__Problem description__
Retype the lines below exactly, but only those from the line that has "A: Predicted binding is greatly" through the line that has "A: Predicted binding stays". Omit every picture.

(Source data)
....................

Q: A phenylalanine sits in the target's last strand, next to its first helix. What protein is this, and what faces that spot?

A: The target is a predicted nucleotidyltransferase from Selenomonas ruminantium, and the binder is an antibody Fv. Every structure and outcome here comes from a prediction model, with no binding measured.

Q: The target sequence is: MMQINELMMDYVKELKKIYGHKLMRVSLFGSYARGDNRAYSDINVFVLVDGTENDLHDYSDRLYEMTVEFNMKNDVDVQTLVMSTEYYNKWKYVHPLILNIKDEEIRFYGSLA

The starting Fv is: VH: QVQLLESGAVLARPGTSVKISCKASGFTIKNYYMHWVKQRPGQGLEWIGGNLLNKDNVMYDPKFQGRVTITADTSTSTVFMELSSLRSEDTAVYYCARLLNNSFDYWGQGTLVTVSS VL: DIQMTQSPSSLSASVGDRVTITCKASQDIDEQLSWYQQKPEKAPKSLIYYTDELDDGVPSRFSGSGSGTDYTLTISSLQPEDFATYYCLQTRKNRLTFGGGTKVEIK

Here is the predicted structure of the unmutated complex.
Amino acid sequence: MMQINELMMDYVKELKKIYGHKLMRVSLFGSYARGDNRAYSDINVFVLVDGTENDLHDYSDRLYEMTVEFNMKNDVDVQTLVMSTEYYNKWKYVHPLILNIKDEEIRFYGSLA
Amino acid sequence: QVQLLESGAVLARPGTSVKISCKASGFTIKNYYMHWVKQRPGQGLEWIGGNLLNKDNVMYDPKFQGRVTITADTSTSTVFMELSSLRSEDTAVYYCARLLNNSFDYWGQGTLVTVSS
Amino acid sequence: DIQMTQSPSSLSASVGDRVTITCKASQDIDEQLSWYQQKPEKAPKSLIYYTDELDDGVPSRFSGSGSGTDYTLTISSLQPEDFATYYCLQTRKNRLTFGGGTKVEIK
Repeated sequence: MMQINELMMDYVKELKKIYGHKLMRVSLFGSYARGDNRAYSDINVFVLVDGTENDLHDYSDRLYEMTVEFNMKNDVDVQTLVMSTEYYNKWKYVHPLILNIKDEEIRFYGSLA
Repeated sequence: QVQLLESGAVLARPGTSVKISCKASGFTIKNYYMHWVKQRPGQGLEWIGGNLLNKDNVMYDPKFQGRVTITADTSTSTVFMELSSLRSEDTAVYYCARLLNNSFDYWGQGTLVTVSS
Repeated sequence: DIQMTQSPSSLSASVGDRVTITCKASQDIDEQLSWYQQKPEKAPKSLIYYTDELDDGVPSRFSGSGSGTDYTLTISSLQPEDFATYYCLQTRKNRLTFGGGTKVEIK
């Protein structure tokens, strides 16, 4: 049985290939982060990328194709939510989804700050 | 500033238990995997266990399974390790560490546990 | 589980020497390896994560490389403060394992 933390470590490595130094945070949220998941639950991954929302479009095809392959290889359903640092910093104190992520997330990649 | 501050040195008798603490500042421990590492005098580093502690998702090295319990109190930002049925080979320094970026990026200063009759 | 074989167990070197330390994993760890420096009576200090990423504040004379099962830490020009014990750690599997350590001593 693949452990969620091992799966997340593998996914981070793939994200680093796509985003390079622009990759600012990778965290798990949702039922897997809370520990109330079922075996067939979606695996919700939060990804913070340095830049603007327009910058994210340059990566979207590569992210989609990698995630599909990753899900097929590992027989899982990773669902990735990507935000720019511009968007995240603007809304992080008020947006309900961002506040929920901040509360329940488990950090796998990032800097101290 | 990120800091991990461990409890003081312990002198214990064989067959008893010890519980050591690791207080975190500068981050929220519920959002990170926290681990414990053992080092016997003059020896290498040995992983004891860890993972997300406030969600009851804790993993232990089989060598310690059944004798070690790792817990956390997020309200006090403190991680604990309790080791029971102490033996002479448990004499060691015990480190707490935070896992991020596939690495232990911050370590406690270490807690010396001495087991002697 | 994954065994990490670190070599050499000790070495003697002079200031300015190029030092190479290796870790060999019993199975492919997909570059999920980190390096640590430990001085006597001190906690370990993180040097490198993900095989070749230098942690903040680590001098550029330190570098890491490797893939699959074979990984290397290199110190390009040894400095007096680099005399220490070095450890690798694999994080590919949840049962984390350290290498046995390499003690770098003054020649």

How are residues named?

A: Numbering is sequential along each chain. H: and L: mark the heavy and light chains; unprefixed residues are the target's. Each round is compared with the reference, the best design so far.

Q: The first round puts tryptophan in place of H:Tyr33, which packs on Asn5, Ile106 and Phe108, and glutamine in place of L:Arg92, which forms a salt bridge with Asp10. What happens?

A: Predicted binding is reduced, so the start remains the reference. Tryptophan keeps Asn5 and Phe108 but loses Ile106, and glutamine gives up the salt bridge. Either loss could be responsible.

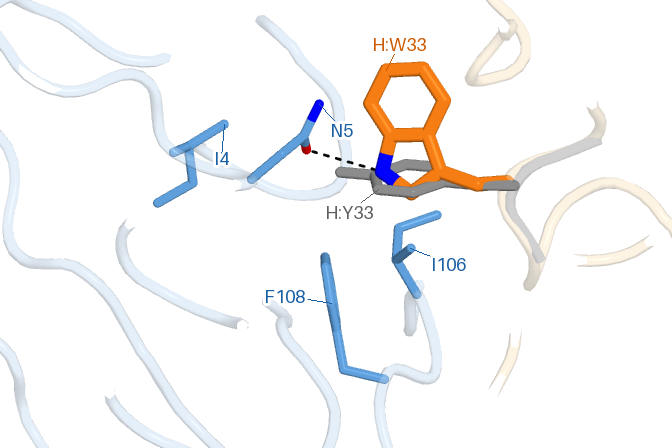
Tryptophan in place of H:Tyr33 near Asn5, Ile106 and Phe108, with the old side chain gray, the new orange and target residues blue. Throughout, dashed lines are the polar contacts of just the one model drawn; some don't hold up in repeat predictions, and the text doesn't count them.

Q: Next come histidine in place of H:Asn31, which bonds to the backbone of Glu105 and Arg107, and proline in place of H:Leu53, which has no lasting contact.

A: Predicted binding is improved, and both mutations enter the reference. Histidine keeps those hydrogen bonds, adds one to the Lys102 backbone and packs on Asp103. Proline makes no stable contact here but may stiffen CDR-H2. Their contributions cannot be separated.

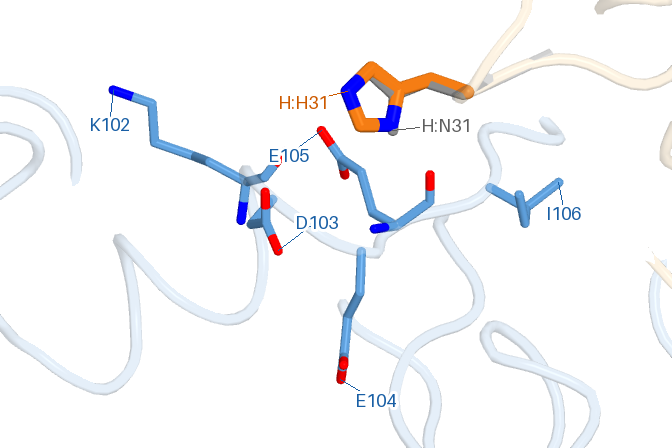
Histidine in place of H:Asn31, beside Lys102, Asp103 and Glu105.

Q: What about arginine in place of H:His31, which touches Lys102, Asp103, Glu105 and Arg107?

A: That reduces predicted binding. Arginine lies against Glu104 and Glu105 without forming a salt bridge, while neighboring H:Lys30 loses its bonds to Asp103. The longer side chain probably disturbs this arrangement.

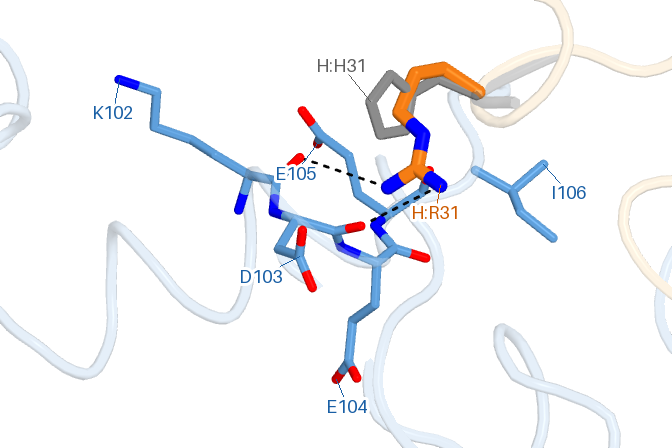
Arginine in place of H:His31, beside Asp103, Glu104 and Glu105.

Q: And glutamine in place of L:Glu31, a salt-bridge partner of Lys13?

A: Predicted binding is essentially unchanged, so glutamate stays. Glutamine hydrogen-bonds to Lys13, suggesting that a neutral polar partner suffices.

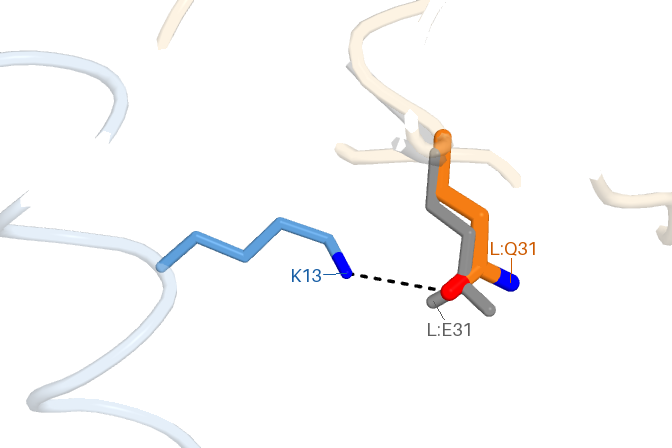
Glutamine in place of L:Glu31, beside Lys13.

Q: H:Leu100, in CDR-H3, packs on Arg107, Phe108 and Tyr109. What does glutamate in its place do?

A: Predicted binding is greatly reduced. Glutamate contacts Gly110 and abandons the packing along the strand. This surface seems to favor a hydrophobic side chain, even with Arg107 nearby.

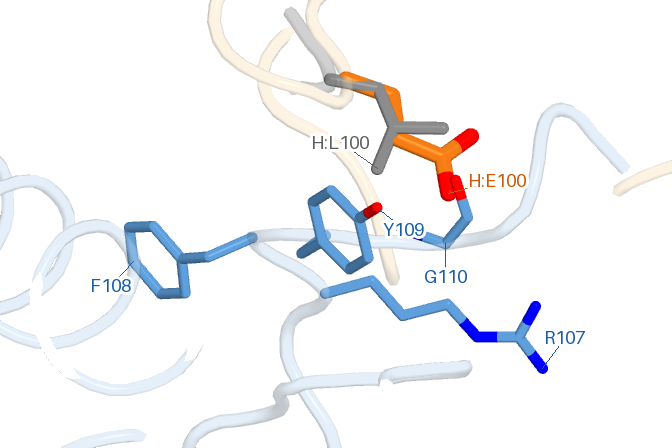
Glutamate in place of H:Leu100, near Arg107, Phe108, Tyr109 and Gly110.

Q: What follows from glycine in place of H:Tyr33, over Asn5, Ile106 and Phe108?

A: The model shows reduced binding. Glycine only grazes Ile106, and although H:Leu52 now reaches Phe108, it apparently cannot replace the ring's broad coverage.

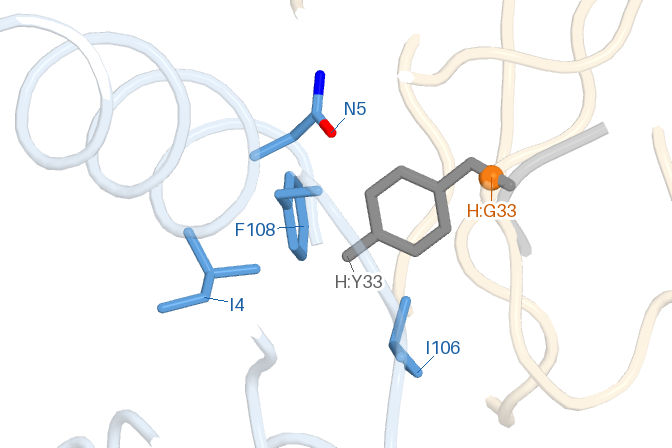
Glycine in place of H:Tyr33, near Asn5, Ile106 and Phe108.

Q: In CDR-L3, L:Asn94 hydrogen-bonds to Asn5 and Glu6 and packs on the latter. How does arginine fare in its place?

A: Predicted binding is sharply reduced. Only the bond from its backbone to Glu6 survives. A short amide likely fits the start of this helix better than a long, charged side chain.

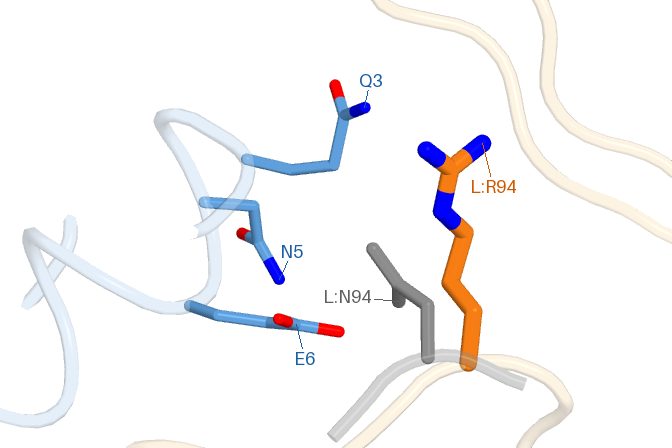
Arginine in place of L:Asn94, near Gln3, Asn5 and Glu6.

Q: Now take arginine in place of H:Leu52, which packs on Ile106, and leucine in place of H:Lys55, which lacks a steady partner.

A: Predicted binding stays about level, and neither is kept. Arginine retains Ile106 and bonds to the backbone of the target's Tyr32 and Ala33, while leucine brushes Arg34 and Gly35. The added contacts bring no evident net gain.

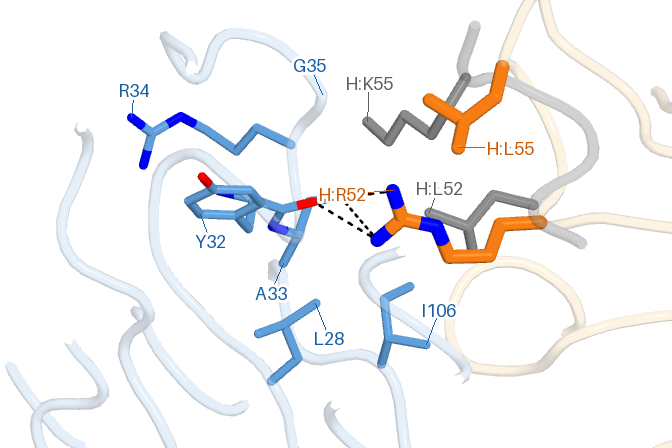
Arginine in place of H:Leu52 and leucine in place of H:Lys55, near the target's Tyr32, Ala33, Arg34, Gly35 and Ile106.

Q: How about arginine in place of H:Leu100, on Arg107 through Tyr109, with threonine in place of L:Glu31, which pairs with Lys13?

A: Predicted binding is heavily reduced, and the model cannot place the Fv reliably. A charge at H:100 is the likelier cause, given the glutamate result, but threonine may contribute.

....................

__The answer__
A: Predicted binding is greatly reduced. Glutamate contacts Gly110 and abandons the packing along the strand. This surface seems to favor a hydrophobic side chain, even with Arg107 nearby.

Glutamate in place of H:Leu100, near Arg107, Phe108, Tyr109 and Gly110.

Q: What follows from glycine in place of H:Tyr33, over Asn5, Ile106 and Phe108?

A: The model shows reduced binding. Glycine only grazes Ile106, and although H:Leu52 now reaches Phe108, it apparently cannot replace the ring's broad coverage.

Glycine in place of H:Tyr33, near Asn5, Ile106 and Phe108.

Q: In CDR-L3, L:Asn94 hydrogen-bonds to Asn5 and Glu6 and packs on the latter. How does arginine fare in its place?

A: Predicted binding is sharply reduced. Only the bond from its backbone to Glu6 survives. A short amide likely fits the start of this helix better than a long, charged side chain.

Arginine in place of L:Asn94, near Gln3, Asn5 and Glu6.

Q: Now take arginine in place of H:Leu52, which packs on Ile106, and leucine in place of H:Lys55, which lacks a steady partner.

A: Predicted binding stays about level, and neither is kept. Arginine retains Ile106 and bonds to the backbone of the target's Tyr32 and Ala33, while leucine brushes Arg34 and Gly35. The added contacts bring no evident net gain.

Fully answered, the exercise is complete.